→ TASK ITEM: Only the lines in the entries below from the line with "## 2. Leu50→Ala" to the line with "Val72→Ile with target", both included, belong in the answer, transcribed exactly and without pictures.
::: THE DATA :::
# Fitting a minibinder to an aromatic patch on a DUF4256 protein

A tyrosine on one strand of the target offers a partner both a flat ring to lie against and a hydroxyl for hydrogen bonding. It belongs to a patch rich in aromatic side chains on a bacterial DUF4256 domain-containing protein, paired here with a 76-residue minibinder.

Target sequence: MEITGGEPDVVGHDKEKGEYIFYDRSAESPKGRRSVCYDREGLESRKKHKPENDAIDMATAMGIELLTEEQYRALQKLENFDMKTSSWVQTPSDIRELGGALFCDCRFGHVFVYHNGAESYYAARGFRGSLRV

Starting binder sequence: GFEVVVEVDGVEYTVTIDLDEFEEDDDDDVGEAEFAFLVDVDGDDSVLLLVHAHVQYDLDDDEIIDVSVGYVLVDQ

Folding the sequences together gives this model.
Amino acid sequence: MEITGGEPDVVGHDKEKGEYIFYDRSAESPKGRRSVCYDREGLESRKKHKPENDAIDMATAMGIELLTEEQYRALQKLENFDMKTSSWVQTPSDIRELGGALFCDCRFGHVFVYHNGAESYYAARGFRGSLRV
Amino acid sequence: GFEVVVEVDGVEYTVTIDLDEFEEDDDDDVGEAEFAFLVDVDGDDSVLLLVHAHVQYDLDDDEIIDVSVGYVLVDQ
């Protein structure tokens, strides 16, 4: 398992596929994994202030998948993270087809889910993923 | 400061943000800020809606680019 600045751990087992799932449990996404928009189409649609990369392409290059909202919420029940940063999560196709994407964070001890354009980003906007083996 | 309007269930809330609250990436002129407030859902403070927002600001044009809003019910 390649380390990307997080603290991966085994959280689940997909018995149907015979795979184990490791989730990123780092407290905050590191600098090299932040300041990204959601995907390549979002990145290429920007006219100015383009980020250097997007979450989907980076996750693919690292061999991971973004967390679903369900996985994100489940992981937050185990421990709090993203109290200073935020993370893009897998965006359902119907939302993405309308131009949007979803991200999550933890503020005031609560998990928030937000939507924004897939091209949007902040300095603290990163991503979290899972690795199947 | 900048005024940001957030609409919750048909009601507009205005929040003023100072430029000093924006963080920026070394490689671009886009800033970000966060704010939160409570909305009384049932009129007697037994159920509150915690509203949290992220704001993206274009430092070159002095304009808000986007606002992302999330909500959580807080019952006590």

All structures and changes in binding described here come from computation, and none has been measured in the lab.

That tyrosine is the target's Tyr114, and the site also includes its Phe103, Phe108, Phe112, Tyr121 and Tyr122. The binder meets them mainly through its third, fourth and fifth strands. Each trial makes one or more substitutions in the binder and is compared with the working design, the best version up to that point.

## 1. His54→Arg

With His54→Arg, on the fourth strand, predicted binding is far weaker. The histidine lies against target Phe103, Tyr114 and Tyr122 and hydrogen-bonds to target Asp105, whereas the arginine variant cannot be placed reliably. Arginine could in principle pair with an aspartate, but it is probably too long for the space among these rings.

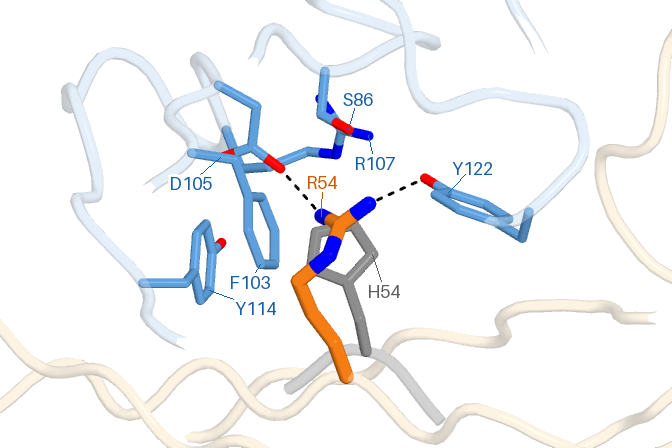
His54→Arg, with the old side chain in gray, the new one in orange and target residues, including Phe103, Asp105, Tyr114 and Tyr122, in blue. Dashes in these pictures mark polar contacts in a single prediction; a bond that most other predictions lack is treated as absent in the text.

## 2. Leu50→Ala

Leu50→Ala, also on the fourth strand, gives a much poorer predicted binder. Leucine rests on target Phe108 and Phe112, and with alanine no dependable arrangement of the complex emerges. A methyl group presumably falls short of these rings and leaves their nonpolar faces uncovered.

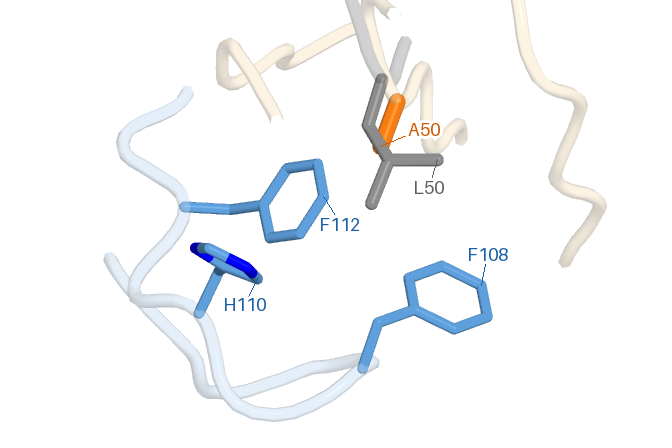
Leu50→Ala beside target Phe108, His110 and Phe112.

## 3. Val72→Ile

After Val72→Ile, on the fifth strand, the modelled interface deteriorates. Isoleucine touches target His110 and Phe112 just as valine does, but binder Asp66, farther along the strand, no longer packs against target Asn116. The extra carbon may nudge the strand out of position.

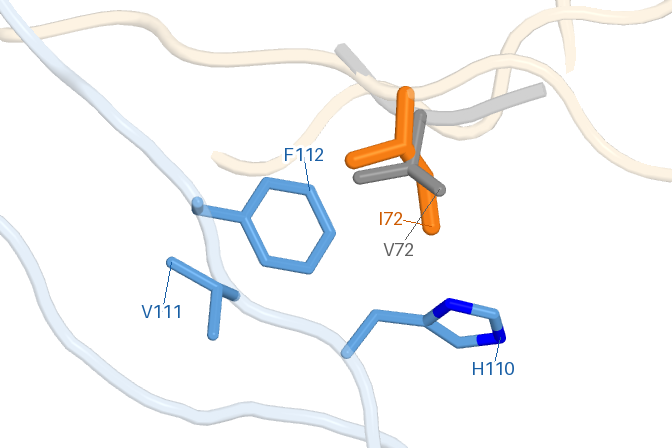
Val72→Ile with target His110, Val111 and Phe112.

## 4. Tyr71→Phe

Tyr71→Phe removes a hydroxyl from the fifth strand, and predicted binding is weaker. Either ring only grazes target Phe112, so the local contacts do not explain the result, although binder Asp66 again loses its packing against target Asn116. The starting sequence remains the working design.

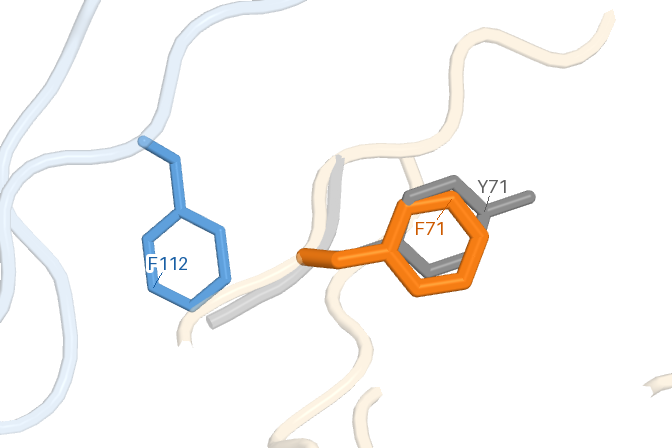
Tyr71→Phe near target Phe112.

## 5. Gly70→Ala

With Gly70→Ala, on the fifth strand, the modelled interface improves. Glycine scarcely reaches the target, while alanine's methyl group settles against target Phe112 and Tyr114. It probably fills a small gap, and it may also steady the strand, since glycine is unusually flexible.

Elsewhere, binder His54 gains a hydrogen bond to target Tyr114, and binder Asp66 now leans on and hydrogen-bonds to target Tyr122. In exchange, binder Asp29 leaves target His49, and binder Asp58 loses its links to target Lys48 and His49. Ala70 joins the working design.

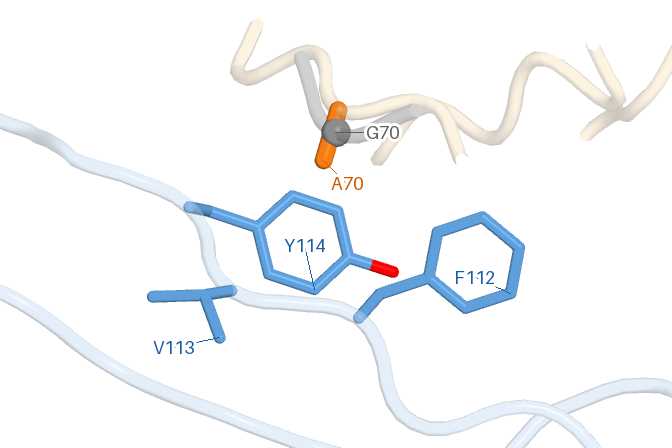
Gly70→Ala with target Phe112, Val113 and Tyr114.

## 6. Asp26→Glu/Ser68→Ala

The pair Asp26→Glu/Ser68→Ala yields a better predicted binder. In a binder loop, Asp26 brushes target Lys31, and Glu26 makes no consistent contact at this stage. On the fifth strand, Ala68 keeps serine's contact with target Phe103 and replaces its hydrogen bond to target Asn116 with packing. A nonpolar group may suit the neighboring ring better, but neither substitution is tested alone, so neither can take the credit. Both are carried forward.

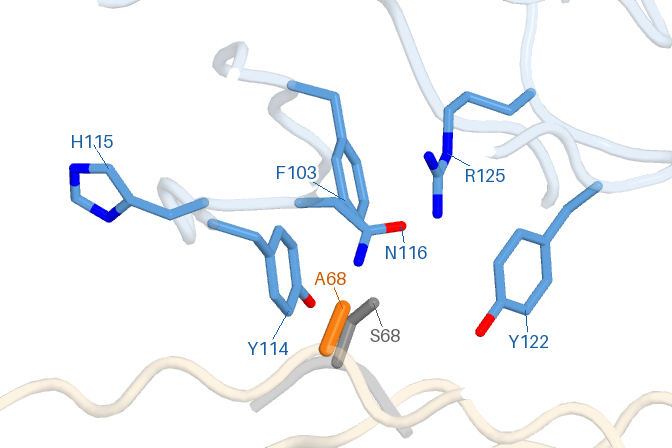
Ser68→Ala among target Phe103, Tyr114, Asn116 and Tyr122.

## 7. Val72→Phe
:::
::: THE DATA :::
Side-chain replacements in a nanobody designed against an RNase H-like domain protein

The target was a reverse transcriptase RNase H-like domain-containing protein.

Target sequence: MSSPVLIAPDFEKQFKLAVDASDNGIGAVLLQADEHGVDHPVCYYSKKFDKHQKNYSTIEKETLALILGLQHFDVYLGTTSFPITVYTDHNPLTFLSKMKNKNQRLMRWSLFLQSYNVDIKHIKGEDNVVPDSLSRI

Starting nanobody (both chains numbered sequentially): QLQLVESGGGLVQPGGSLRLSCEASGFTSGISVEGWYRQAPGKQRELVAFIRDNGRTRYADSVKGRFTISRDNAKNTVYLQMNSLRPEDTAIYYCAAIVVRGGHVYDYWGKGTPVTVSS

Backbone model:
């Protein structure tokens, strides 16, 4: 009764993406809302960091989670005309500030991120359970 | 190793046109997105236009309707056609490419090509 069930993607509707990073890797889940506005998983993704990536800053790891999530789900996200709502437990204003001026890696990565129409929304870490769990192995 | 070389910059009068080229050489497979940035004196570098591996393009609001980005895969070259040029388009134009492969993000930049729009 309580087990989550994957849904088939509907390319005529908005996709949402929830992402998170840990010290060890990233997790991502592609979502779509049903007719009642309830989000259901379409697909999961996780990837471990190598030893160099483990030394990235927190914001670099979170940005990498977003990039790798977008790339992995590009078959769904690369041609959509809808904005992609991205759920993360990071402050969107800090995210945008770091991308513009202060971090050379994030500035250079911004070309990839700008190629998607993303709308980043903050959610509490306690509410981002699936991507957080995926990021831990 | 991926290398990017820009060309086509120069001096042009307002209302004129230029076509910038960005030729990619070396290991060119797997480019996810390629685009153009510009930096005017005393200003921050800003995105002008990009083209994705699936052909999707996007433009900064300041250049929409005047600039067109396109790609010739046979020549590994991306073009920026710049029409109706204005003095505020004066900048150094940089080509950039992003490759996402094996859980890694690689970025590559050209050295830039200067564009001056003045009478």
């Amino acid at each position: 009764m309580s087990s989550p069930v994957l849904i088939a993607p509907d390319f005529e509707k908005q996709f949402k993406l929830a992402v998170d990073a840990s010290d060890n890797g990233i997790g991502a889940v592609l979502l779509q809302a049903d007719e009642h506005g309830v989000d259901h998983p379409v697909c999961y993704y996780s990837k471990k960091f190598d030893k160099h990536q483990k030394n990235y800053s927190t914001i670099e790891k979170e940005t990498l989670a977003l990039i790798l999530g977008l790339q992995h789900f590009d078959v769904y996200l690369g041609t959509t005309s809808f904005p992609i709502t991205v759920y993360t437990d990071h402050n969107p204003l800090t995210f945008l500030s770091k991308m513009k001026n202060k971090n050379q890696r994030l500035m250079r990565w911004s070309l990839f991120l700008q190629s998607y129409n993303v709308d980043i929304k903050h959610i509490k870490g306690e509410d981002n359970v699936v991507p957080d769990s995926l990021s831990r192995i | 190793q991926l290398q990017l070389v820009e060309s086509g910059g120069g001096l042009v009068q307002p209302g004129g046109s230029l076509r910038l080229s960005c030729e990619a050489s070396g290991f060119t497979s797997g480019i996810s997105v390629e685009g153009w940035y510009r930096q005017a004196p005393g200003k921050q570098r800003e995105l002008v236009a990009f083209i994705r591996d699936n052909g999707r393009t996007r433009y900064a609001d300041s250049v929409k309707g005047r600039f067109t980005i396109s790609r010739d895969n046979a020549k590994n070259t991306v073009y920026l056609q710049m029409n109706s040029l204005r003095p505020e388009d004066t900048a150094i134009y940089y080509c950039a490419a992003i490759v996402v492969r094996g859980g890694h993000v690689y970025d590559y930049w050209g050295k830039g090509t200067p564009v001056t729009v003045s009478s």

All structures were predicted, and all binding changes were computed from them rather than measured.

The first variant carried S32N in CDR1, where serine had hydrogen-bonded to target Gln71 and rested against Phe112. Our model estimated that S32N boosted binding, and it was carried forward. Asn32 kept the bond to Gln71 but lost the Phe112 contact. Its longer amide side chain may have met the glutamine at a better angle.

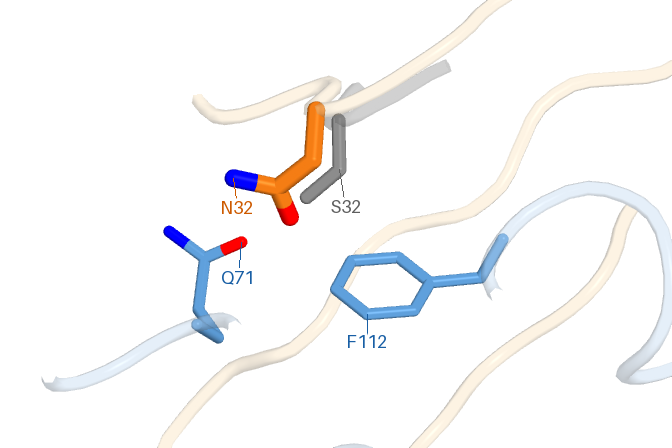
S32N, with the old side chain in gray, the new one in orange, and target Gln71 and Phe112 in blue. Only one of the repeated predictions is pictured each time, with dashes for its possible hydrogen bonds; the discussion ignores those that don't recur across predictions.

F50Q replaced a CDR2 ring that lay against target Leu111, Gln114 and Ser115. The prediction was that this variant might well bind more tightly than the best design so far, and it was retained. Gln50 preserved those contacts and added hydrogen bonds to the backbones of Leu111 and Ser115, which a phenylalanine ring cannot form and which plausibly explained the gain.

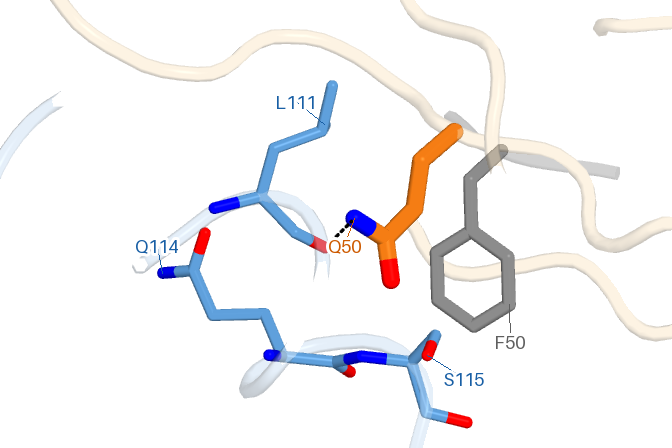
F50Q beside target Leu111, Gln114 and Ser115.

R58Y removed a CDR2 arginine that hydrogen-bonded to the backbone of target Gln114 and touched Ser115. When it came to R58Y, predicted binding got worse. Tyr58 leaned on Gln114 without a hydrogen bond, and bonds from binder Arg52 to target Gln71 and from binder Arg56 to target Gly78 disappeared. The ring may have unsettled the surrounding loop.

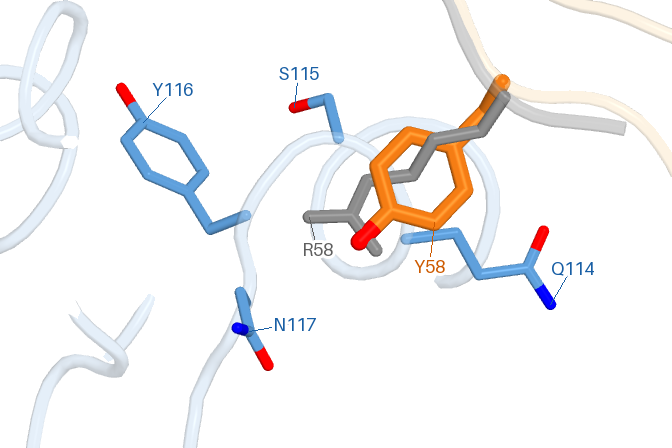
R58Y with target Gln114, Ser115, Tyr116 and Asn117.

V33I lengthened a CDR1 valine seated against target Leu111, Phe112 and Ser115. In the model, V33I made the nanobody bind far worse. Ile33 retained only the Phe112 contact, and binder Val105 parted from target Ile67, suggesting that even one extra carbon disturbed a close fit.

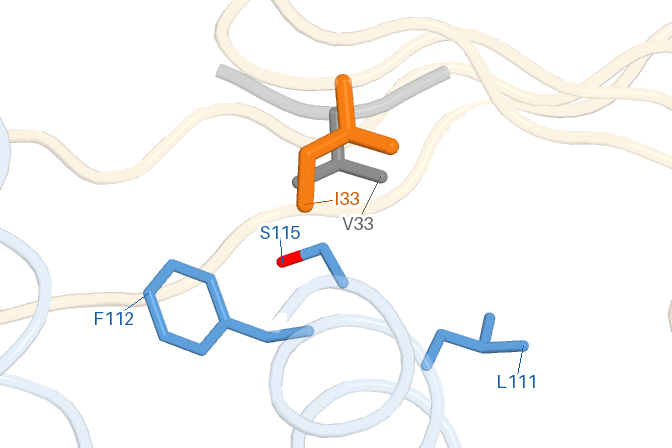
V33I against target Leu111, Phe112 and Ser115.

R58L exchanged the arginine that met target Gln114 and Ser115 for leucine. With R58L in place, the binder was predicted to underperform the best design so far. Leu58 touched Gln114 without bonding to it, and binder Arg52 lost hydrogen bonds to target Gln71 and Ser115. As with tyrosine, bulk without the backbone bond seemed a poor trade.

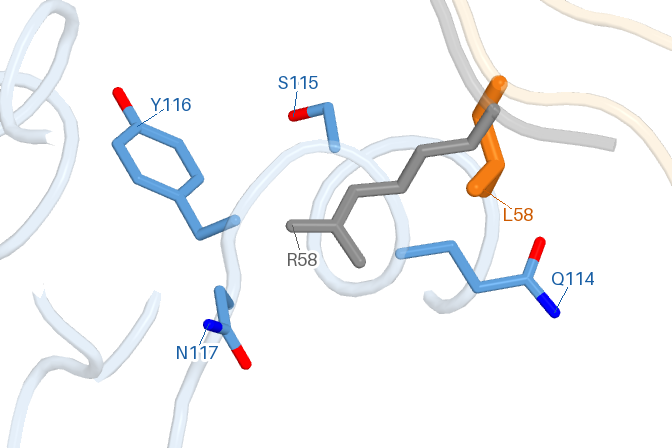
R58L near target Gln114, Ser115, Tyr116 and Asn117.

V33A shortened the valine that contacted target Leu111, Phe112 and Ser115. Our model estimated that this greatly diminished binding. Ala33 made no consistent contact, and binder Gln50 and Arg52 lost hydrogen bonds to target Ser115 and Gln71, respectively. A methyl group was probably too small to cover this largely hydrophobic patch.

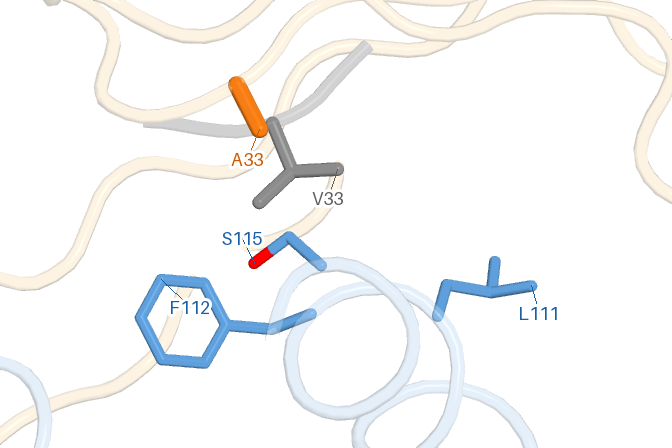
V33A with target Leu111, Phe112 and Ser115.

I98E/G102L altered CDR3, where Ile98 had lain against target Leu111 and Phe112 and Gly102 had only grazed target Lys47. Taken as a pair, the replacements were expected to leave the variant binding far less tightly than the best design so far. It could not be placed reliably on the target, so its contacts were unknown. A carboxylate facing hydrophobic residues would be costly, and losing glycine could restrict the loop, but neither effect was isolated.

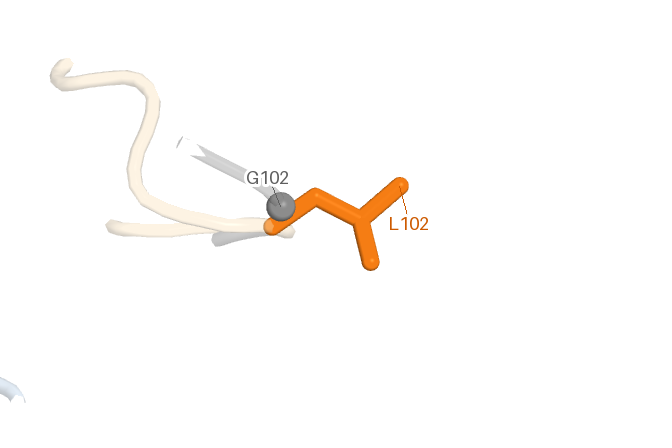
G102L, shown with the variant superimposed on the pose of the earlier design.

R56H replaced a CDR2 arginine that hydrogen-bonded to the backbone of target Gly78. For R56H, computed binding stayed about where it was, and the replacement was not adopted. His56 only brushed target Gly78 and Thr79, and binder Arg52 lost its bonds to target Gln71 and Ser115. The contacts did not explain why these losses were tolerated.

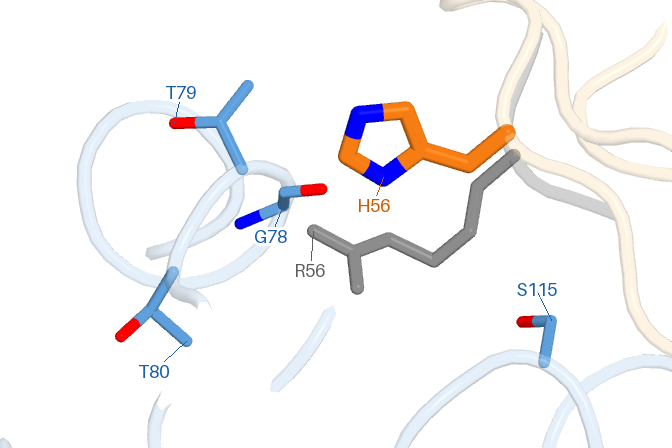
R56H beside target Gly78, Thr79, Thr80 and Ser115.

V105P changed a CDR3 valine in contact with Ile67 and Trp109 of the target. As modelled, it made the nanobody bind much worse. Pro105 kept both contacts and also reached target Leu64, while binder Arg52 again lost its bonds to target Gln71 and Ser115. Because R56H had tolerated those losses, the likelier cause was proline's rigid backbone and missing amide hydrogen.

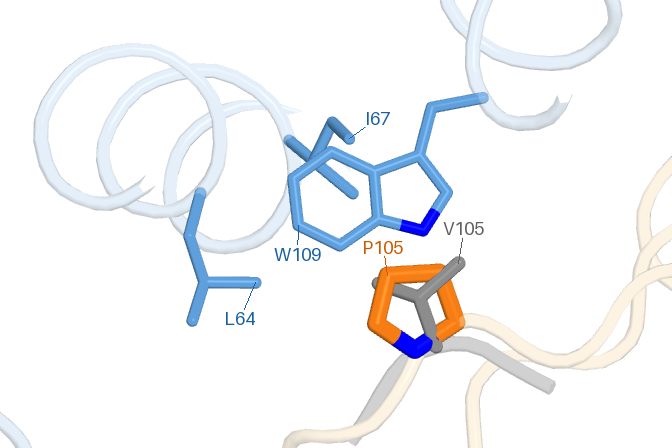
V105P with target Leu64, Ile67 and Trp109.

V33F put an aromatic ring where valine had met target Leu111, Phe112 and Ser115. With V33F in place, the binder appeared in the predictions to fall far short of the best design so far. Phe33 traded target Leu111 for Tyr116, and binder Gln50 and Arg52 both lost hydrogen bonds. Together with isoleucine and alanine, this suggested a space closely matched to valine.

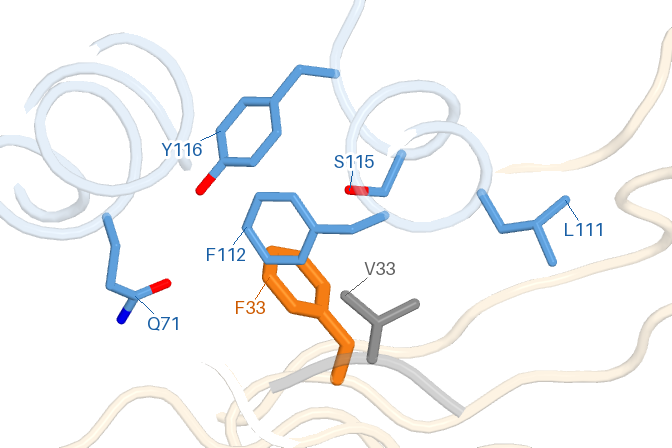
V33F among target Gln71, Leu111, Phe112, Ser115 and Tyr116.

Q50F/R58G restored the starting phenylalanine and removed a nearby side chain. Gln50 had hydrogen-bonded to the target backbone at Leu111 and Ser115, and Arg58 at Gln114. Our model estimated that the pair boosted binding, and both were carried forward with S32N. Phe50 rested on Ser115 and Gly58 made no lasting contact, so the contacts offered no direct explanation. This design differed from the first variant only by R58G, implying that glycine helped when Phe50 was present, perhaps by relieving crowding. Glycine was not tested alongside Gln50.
:::
→ RESULT OF THIS EXERCISE:
## 2. Leu50→Ala

Leu50→Ala, also on the fourth strand, gives a much poorer predicted binder. Leucine rests on target Phe108 and Phe112, and with alanine no dependable arrangement of the complex emerges. A methyl group presumably falls short of these rings and leaves their nonpolar faces uncovered.

Leu50→Ala beside target Phe108, His110 and Phe112.

## 3. Val72→Ile

After Val72→Ile, on the fifth strand, the modelled interface deteriorates. Isoleucine touches target His110 and Phe112 just as valine does, but binder Asp66, farther along the strand, no longer packs against target Asn116. The extra carbon may nudge the strand out of position.

Val72→Ile with target His110, Val111 and Phe112.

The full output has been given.